Analoge Kameras sind natürlich (immer noch) am besten geeignet, aber der hohe Materialverbrauch und die Unmöglichkeit, die Bilder nach der Aufnahme direkt zu sichten, machen mir diese Alternative doch eher unsympathisch. (Auf der Hohenzollernbrücke ratterte mir bei jedem zweiten Bild ein Zug durchs Motiv, hätte ich da überall noch Abzüge von bezahlen müssen, wäre mir ganz schnell die Lust vergangen.)

Bei meiner Kamera (SONY DSC-W15) kann ich auf "manuell" stellen und bekomme dann unten rechts angezeigt, um wieviel Blenden die Belichtung vom optimalen Wert abweicht (Bereich -2 bis +2). Zusätzlich gibt es bei der automatischen Belichtung die Möglichkeit, die Belichtung im selben Bereich (-2 bis +2) zu verändern - mit dieser Kamera sind also beide Wege möglich, ich nehme meist den manuellen, weil man da die Belichtungszeit noch über das angezeigte Limit hinaus verändern kann.

Bilderserien:
Ich mache pro Motiv meist 5-8 Bilder, je nachdem, wie das Ergebnis der ersten paar Bilder ausfällt. Eine normale Belichtungsserie sieht so aus:
-2 Blenden (unterbelichtet)
-1 Blende
korrekte Belichtung
+1 Blende
+2 Blenden (überbelichtet)

Oft mache ich noch weitere Bilder, indem ich die Belichtungszeit über das (bei meiner Kamera) angezeigte Limit von -2 bis +2 Blenden verändere.
Damit man immer denselben Ausschnitt erhält und bei den extremen Belichtungszeiten (bei den Bildern am Rhein teilweise bis zu 30 Sekunden), ist natürlich ein Stativ vonnöten.

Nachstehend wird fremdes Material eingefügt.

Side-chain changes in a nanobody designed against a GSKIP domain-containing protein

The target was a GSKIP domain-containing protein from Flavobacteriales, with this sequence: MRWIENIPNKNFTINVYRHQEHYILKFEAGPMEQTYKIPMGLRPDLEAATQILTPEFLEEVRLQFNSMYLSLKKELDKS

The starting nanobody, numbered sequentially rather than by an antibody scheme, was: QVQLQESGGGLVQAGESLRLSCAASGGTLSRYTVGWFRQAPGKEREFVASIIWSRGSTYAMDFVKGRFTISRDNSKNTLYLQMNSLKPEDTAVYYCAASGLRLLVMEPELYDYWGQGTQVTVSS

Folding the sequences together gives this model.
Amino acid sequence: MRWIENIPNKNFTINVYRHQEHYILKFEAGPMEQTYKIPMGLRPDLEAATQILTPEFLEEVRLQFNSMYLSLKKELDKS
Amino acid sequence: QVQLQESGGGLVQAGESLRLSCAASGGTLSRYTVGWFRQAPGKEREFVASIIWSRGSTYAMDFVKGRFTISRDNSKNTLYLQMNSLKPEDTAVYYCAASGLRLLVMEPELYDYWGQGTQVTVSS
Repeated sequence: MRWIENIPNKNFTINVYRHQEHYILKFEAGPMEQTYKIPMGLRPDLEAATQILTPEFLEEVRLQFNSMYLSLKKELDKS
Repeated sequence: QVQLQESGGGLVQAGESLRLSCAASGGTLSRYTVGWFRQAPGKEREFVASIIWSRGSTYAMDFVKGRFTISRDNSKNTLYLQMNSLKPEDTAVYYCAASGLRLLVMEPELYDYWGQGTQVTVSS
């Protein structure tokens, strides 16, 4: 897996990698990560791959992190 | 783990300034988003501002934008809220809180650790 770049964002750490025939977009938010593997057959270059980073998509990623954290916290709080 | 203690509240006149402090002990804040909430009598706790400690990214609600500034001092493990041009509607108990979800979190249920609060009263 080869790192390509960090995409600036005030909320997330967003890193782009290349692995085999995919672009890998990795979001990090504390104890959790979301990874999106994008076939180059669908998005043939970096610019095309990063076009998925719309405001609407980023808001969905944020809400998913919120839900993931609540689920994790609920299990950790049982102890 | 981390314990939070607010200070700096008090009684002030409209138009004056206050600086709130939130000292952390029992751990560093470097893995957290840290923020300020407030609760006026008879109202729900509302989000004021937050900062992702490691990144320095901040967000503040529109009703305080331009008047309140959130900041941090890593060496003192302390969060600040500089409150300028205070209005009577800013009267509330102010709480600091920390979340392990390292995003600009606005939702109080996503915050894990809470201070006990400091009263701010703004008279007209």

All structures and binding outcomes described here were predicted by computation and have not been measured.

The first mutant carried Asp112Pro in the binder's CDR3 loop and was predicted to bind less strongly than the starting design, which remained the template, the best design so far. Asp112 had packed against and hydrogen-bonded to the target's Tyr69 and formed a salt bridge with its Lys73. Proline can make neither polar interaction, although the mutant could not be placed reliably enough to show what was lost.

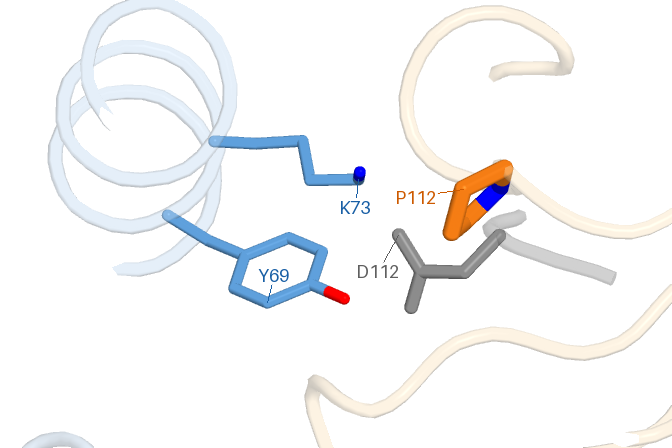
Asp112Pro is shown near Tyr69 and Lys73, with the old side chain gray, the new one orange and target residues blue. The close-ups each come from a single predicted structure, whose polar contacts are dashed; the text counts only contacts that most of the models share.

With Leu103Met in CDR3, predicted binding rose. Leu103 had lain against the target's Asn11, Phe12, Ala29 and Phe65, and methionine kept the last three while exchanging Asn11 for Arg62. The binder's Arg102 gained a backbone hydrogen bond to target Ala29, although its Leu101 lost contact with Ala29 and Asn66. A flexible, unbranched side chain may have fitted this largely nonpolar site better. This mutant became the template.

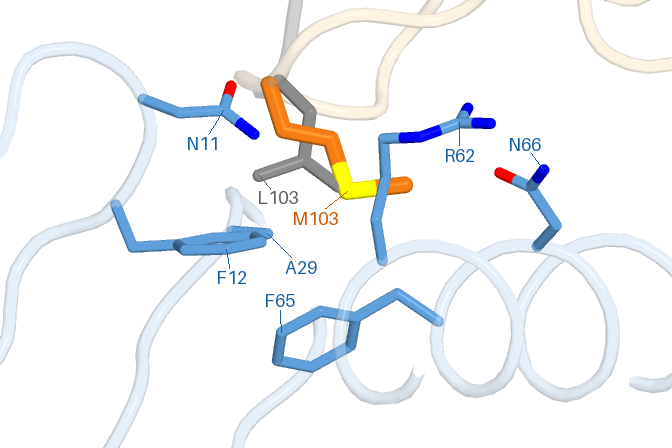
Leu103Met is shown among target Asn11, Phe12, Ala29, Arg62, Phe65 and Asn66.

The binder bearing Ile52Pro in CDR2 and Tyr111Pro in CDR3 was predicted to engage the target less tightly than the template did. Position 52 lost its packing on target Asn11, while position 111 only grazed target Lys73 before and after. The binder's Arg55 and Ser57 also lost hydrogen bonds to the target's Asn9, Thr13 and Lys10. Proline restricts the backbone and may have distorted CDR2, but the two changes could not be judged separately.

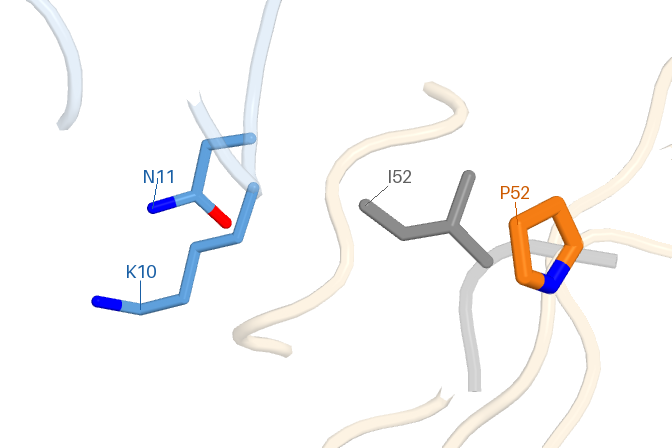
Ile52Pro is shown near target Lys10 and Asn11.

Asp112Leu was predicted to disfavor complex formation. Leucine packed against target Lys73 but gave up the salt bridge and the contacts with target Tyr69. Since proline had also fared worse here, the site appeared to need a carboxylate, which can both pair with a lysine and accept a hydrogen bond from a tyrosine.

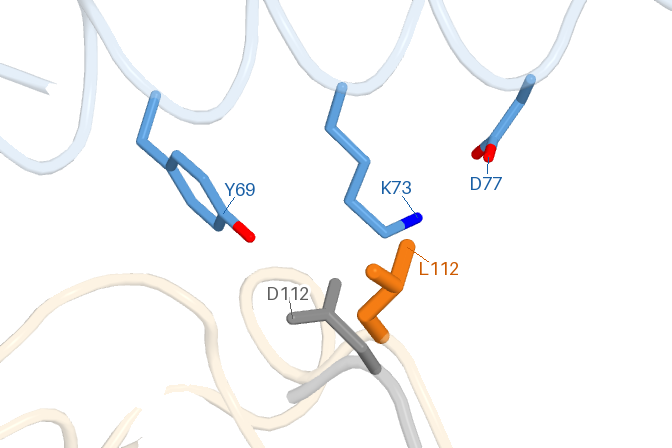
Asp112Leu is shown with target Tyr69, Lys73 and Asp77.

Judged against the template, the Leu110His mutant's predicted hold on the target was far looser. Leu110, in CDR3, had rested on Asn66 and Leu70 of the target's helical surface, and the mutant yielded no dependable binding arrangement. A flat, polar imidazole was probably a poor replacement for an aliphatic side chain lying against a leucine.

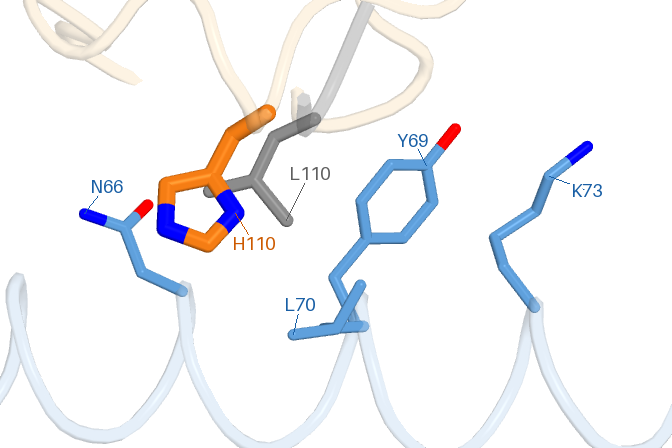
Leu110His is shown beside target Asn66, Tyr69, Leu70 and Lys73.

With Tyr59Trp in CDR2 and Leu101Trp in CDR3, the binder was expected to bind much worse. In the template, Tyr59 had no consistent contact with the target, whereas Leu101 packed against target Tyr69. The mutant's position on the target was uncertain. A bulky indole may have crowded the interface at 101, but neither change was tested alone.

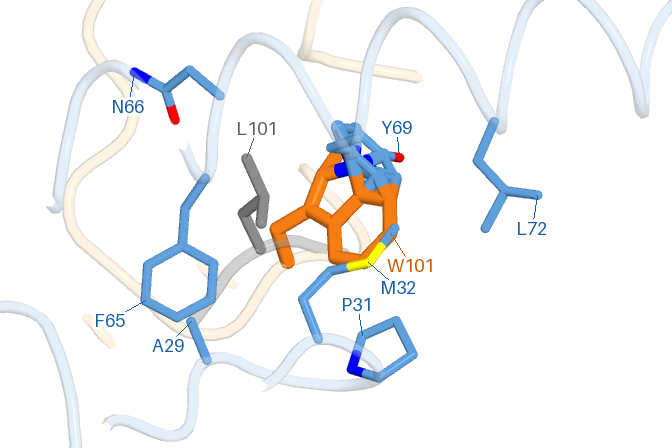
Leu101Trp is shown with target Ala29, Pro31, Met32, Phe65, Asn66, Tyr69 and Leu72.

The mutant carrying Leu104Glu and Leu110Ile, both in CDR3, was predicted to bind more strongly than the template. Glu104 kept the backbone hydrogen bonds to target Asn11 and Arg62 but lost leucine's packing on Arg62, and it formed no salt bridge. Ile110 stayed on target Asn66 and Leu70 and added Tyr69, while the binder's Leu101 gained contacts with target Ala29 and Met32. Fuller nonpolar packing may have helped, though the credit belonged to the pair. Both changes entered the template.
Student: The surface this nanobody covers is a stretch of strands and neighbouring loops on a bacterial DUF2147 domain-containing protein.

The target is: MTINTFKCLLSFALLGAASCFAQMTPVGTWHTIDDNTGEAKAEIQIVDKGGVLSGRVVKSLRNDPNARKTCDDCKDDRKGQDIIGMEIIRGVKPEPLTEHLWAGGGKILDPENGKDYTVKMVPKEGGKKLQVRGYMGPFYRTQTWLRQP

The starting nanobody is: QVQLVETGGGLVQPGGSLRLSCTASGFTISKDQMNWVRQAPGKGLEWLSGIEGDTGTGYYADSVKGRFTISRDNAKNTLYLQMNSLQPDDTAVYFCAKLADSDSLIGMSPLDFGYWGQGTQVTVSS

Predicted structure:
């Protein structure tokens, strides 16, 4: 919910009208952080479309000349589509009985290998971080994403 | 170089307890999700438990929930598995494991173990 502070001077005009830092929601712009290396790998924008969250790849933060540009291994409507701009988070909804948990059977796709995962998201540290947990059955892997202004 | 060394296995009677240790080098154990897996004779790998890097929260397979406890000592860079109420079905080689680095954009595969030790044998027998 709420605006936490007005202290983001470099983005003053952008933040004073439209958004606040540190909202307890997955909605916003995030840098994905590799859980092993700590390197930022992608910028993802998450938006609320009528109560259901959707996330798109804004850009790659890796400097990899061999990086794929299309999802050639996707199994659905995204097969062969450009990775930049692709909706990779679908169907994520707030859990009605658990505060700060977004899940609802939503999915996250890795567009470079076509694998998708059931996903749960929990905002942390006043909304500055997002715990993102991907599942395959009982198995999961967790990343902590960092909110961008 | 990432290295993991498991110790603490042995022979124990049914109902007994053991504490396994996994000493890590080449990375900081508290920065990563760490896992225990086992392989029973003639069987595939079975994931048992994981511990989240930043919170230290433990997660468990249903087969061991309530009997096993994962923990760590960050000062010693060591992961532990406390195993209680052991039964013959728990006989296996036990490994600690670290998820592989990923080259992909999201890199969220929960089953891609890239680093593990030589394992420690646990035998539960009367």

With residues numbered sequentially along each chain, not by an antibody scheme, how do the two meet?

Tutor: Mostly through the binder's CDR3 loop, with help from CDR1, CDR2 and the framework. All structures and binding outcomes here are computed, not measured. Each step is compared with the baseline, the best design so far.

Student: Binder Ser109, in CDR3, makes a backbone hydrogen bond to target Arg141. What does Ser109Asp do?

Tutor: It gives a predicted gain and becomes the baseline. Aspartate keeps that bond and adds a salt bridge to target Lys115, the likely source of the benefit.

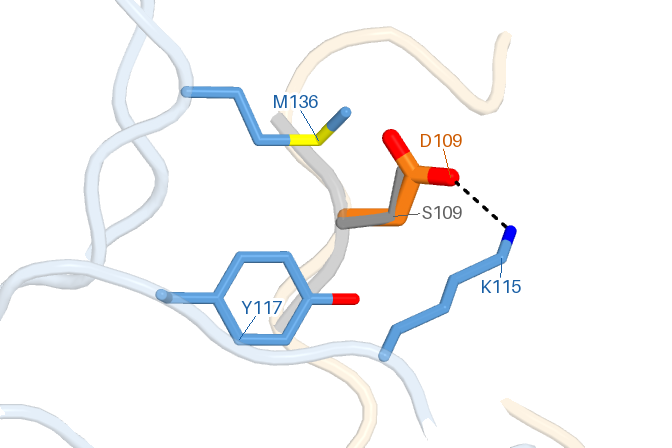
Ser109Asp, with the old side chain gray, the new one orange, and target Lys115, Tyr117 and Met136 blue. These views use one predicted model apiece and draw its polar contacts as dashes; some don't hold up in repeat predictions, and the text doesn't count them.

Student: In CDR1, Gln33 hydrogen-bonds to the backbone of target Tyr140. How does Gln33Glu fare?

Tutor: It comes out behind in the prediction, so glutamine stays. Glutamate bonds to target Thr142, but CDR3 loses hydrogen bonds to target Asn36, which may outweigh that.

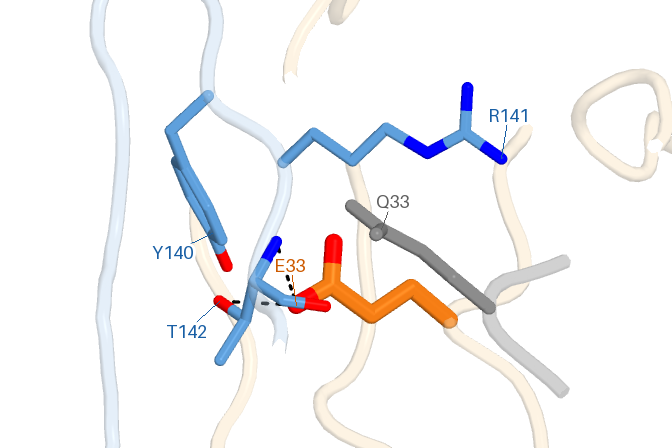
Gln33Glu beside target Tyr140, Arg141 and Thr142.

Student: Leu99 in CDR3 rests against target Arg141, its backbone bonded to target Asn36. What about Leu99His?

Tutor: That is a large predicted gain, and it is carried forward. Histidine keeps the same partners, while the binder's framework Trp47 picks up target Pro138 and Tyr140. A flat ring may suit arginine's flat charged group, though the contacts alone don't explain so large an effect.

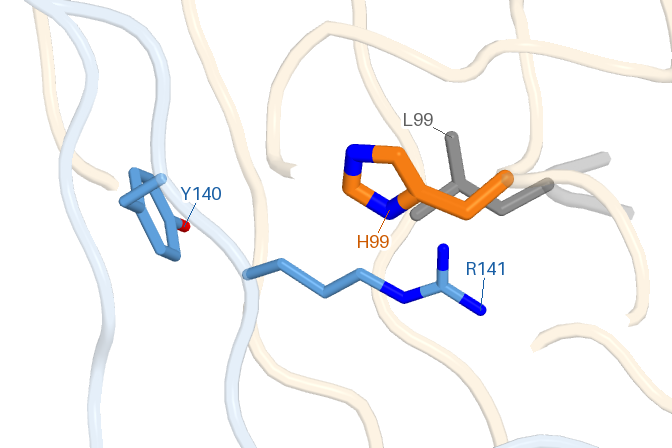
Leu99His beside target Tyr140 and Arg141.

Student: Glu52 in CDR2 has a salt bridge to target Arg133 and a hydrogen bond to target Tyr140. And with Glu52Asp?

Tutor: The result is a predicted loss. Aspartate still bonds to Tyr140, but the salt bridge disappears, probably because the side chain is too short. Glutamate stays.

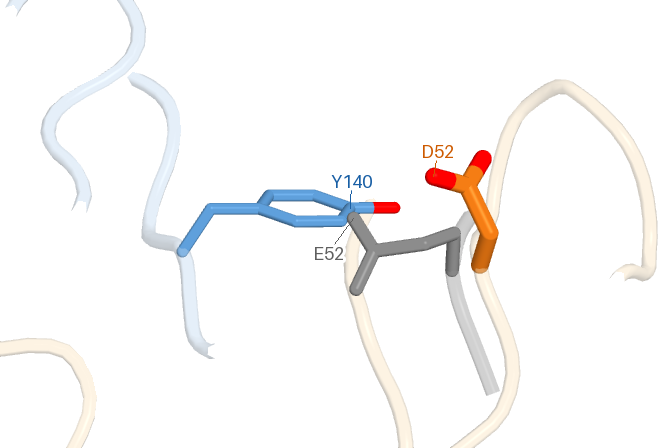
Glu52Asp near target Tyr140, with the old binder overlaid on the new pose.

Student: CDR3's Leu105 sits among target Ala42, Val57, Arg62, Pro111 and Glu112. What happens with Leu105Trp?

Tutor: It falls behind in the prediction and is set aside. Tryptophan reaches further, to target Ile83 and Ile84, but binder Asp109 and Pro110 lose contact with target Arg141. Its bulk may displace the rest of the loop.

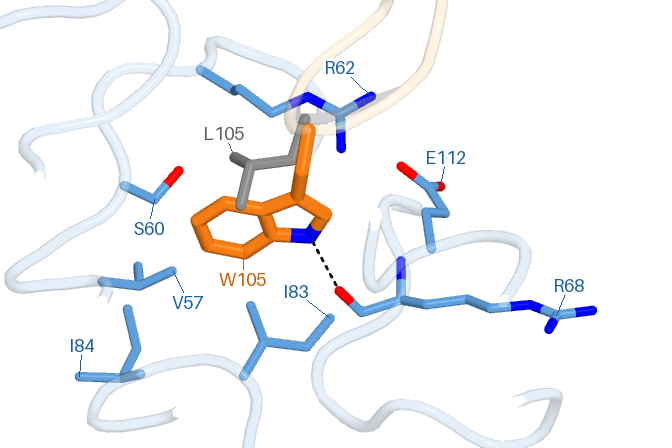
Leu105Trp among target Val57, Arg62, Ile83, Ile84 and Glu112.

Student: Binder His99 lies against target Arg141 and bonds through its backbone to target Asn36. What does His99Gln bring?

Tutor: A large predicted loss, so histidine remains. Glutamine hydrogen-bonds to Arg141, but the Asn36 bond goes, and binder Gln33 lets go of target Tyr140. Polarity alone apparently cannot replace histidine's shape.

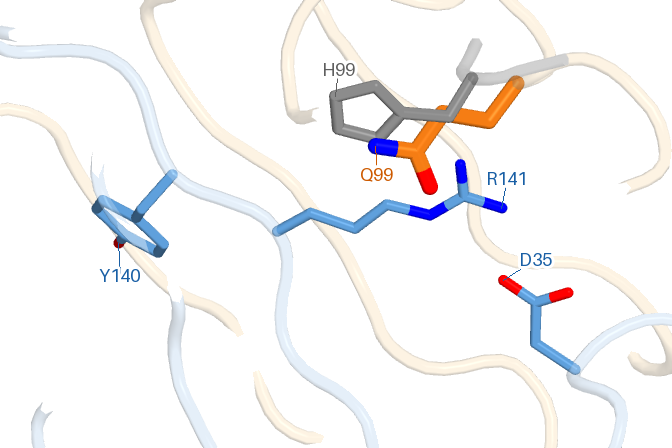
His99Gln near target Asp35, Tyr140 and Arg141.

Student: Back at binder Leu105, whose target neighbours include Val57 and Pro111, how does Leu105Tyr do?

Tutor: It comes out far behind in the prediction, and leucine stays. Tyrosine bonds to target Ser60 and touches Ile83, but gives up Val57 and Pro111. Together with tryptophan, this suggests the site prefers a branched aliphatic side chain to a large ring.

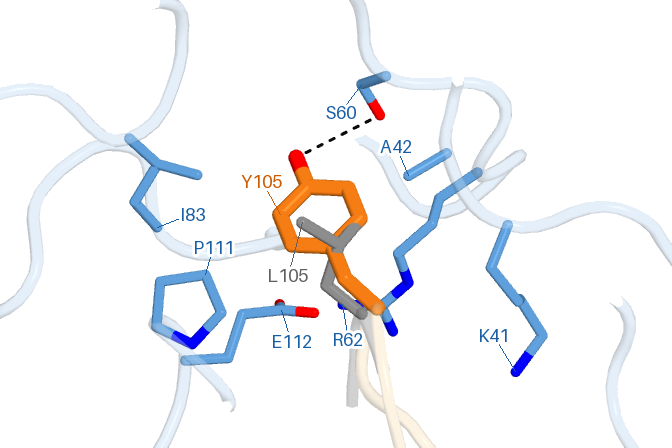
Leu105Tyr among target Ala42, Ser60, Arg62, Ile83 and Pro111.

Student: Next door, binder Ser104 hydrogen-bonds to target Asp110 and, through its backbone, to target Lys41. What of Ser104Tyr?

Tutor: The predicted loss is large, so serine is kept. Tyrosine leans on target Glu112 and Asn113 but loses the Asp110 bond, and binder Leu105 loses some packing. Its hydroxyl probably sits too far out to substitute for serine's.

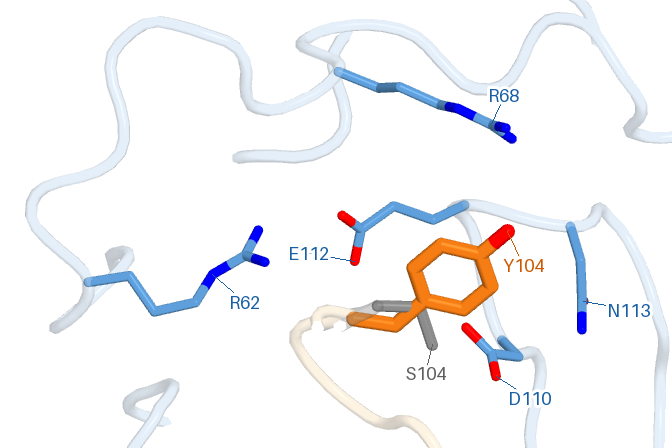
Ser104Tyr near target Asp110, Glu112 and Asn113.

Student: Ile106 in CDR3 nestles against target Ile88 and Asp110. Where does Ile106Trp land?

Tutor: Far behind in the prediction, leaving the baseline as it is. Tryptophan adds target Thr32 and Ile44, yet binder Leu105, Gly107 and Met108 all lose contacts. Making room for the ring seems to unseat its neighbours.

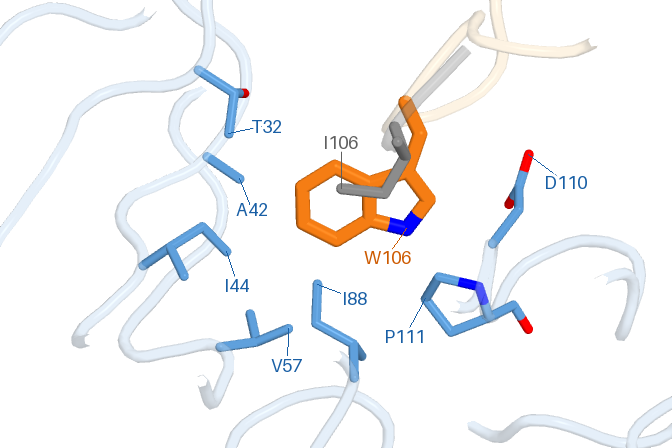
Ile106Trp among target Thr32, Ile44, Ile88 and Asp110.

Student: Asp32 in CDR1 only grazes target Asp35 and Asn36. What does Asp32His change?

Meiner Erfahrung nach ist es besser, wenn man mehr Bilder hat. Ich hab mal einen Test gemacht und ein "Endbild" nur aus dem hellsten, dem mittleren und dem dunkelsten Bild einer Serie gemacht, das Ergebnis fand ich nicht so prickelnd, da die extremen Bilder das Endprodukt zu stark beeinflussen und - besonders bei sehr hellen Punkten - sehr harte Ränder entstehen.